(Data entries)
----
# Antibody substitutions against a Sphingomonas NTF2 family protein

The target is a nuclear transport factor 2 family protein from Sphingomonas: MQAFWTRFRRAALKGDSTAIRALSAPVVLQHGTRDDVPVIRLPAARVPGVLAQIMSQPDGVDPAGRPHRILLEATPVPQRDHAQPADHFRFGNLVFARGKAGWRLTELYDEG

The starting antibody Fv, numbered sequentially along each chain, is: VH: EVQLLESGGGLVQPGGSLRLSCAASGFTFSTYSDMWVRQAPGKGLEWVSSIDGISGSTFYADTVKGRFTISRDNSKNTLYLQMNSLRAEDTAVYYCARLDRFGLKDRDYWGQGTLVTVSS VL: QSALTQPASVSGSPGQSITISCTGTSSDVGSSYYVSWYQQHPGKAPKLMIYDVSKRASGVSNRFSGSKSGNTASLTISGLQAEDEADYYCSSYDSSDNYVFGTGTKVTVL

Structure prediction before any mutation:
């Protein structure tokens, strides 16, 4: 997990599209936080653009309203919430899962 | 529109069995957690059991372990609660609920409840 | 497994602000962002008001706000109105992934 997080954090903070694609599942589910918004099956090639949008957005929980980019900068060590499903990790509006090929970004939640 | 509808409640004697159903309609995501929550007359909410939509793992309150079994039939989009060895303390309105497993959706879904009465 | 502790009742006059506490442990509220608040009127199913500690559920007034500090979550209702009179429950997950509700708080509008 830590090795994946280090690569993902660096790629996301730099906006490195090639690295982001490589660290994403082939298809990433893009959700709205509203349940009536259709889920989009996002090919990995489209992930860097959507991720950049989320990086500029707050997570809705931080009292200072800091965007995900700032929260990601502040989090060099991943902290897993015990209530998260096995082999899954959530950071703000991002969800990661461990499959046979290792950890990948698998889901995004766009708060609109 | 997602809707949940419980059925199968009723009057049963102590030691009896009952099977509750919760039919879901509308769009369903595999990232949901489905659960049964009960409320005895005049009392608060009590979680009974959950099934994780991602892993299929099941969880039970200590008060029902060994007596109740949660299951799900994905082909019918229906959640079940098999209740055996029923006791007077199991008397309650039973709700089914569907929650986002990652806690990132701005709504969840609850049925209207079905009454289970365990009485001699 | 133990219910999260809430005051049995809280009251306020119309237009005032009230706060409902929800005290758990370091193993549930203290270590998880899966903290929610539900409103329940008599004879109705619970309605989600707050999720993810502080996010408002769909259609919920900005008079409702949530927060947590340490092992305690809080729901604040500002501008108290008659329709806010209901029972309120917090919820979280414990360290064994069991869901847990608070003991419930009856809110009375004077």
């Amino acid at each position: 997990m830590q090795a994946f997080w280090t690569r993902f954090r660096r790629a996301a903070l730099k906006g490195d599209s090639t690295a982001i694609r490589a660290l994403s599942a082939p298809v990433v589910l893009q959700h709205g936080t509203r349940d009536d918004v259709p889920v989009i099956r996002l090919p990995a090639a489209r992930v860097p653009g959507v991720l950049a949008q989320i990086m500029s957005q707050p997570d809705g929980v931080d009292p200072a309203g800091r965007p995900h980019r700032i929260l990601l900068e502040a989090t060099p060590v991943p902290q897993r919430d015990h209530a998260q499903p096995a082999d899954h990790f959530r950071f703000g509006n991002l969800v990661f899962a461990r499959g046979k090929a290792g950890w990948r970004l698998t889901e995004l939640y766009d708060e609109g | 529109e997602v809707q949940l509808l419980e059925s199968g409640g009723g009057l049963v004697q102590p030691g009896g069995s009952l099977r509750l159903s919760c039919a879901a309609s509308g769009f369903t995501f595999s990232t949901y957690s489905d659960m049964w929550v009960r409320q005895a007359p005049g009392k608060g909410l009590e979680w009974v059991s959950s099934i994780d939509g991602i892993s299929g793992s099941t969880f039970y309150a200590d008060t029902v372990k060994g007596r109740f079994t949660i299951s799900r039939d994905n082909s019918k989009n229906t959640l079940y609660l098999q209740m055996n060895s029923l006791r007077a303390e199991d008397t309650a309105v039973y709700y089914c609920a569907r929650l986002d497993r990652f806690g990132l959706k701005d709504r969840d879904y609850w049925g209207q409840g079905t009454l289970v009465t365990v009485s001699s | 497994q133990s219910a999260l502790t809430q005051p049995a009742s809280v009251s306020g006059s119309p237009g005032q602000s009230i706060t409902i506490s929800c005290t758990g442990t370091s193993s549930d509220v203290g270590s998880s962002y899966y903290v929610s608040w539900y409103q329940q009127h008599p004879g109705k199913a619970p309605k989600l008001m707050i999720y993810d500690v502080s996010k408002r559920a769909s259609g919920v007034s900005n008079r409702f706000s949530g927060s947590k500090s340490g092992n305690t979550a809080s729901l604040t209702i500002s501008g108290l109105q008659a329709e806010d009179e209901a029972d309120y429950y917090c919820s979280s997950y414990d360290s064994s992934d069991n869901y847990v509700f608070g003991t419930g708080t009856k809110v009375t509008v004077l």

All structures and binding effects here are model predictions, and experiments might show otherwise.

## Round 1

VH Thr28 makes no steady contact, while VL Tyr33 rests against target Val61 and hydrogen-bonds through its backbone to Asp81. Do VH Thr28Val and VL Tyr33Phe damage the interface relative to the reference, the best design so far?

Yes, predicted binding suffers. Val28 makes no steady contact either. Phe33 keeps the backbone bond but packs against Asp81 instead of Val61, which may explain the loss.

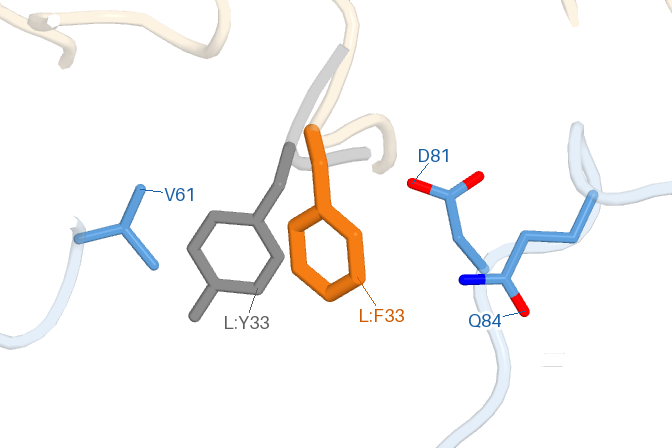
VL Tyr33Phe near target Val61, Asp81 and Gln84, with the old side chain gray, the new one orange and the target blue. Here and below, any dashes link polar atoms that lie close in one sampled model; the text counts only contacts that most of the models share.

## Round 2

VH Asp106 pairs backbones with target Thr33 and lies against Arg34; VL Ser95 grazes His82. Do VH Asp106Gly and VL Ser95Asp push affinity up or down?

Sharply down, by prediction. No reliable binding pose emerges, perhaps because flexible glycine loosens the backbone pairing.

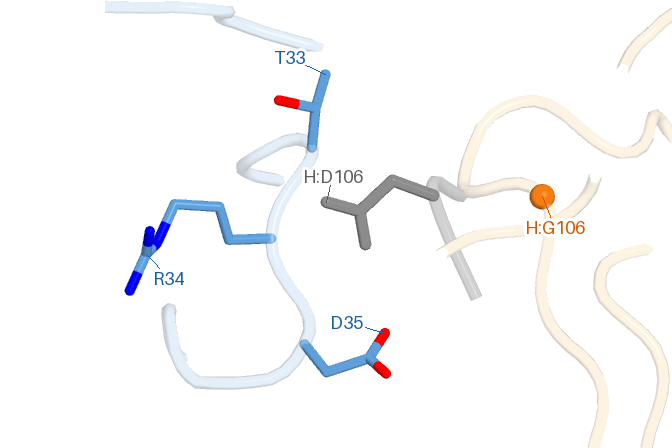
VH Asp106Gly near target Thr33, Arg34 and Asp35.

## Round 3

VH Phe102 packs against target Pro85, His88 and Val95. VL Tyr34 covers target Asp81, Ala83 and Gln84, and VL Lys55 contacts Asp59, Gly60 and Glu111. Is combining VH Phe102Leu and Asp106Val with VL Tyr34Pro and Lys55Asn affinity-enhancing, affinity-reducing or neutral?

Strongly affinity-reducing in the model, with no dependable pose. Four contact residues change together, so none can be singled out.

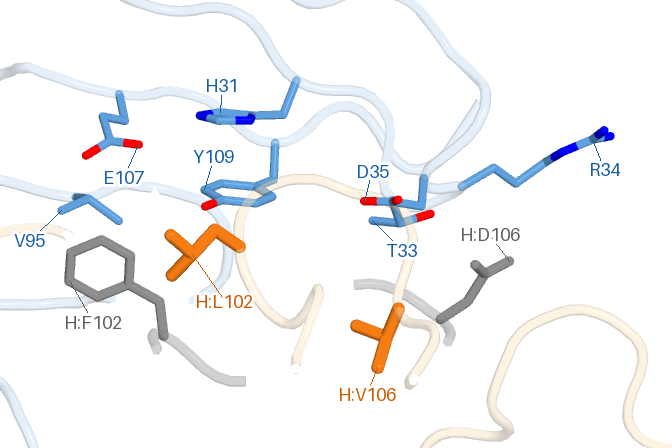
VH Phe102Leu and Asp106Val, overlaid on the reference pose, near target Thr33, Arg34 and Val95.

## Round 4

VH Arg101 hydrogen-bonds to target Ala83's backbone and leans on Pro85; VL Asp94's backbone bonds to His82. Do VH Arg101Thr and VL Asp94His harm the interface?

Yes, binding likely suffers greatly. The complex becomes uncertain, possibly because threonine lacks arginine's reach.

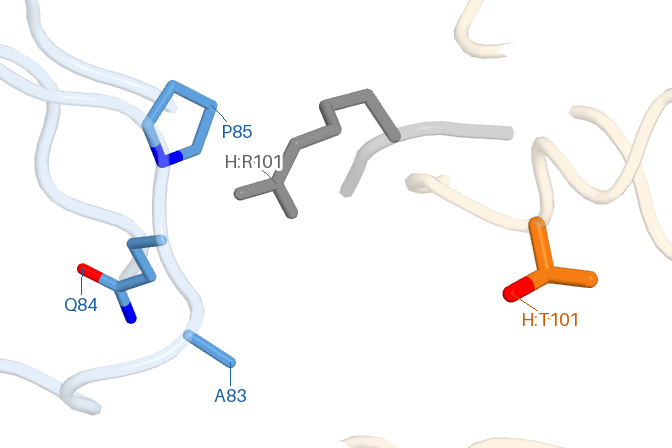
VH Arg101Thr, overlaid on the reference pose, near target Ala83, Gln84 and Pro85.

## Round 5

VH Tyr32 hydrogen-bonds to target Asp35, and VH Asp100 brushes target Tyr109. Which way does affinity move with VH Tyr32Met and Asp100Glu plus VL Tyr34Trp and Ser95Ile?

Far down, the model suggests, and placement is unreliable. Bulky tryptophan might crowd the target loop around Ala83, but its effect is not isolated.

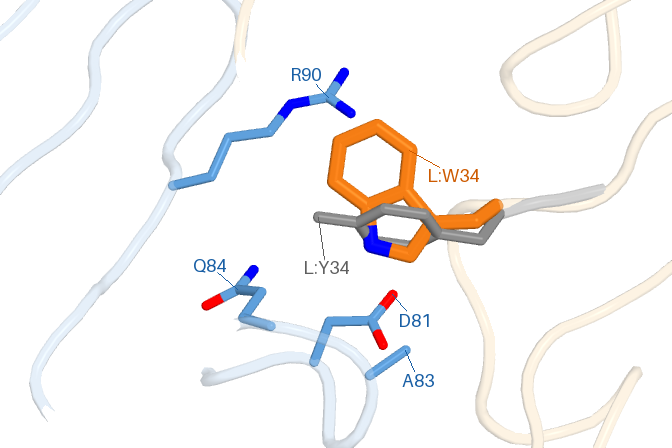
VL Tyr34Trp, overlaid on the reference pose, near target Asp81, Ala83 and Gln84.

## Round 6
----
-- What is being asked --
In the records above, find the lines holding "family". Copy each one.

-- Response below --
# Antibody substitutions against a Sphingomonas NTF2 family protein
The target is a nuclear transport factor 2 family protein from Sphingomonas: MQAFWTRFRRAALKGDSTAIRALSAPVVLQHGTRDDVPVIRLPAARVPGVLAQIMSQPDGVDPAGRPHRILLEATPVPQRDHAQPADHFRFGNLVFARGKAGWRLTELYDEG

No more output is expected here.